Huang Zhong sangat menyesal, seandainya saja ia bicara sejak awal.
Zhongli Jing memberi isyarat agar Huang Zhong dibawa pergi, lalu menatap Zhi’er, “Apa yang ingin kau katakan?”
“Ampun, Tuan Bangsawan, saya benar-benar tidak melakukan apa-apa. Hubungan dengan Huang Zhong hanya karena usia saya sudah tua, nyonya tidak pernah menikahkan saya, jadi saya khawatir. Saya hanya ingin menikah saja. Saya bersumpah, nyonya hanya mengutuk Nyonya Zhu secara pribadi, tidak pernah menyuruh saya melakukan apa pun.”
Zhi’er sangat ketakutan, ia bicara jujur, tapi semuanya sangat kebetulan, bahkan ia sendiri tidak percaya. Mungkin nyonya menyuruh orang lain, dan ia dijadikan kambing hitam? Siapa? Mungkin Man’er atau Nyai Ma?
“Tuan Bangsawan, nyonya memberikan obat kepada Nyonya Zhu atas saran saya, saya yang lengah sehingga obat tidak diperiksa sebelum diberikan, menyebabkan salah paham ini. Semua salah saya. Tapi saya jamin, nyonya melakukan semua ini demi memperbaiki hubungan dengan Tuan Bangsawan, tak mungkin mencelakakan Nyonya Zhu dan anaknya. Pasti ada kesalahpahaman yang belum kita ketahui. Saya berani bicara, bahkan jika Nyonya Zhu melahirkan anak laki-laki, selisih usia dengan Putra Mahkota terlalu jauh, Putra Mahkota berbakat luar biasa, posisinya kokoh sebagai putra utama. Nyonya tidak perlu mencelakakan mereka.”
Nyonya Rong memang utusan Nyonya Tua Qi untuk membantu Su Rou, bicara dengan jelas dan logis. Zhongli Su pun mengangguk, memang tidak masuk akal jika ibu mencelakakan Nyonya Zhu dan anaknya.

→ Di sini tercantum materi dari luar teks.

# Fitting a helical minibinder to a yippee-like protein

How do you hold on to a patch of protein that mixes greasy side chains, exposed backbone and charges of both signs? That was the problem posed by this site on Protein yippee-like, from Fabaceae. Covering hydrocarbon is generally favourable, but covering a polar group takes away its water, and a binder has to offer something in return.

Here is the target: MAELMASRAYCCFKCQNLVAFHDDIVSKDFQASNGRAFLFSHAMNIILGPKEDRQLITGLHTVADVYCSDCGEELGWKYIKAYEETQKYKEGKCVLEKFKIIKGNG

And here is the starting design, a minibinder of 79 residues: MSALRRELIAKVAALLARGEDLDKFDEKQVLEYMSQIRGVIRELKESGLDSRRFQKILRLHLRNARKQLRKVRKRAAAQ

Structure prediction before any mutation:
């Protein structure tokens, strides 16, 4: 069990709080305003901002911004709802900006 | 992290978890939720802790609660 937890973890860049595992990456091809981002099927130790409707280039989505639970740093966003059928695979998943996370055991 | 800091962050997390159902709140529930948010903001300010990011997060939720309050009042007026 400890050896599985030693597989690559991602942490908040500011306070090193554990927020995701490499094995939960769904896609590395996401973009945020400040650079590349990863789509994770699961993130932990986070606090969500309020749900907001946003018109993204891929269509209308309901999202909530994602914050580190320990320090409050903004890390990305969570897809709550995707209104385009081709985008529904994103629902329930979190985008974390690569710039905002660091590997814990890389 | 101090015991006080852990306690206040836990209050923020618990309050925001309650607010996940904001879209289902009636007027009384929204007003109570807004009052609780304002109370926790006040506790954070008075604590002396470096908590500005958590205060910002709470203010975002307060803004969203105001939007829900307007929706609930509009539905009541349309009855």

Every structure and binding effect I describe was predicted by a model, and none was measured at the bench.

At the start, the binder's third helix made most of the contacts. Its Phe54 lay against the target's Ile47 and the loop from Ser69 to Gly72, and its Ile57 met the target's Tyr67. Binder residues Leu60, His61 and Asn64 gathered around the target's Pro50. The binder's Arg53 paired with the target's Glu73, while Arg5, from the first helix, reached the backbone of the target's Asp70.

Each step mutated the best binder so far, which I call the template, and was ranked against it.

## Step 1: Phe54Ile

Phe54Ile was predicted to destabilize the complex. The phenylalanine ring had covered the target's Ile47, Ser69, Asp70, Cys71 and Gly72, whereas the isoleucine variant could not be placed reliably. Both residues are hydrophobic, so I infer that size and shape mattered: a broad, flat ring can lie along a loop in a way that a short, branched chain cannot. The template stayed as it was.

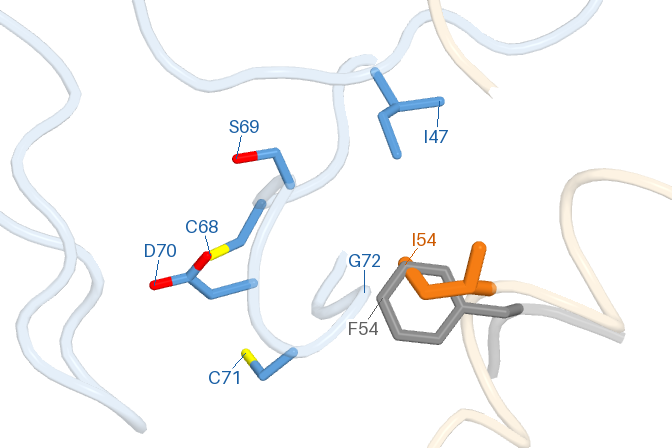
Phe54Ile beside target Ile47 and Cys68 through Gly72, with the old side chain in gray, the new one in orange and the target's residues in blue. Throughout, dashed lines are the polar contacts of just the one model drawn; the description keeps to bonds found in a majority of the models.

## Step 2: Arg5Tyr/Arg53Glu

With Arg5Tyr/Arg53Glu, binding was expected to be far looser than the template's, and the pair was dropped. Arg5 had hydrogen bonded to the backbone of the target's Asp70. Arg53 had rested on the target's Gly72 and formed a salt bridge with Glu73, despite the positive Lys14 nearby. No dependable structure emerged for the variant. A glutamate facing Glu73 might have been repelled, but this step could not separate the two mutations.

“Benar, Nyonya Rong ada benarnya. Ini hanya ulah Huang Zhong yang sok pintar, menambah masalah. Aku akan menyuruh orang menyelidiki siapa yang memanipulasi di gudangku, ini semua kebetulan, aku tidak melakukan apa-apa.”
Su Rou kini mulai percaya diri, meski belum tahu apakah bisa menemukan bukti, tapi tanpa bukti pun ia akan berusaha menciptakannya.
“Kebetulan? Obat di gudang pribadimu bermasalah itu kebetulan, pelayan utamamu dan Huang Zhong itu kebetulan, kau mengutuk Manqing dan anaknya itu kebetulan, lalu menyuruh orang menyebar butiran es kering di tempat Manqing biasa berjalan juga kebetulan?”
Zhongli Jing berkata sambil tertawa, Zhongli Su melihat senyum ayahnya, tubuhnya pun bergetar, lalu menatap ibunya, bingung harus berbuat apa. Bahkan Nyonya Rong terlihat terkejut, menatap Su Rou dengan cemas.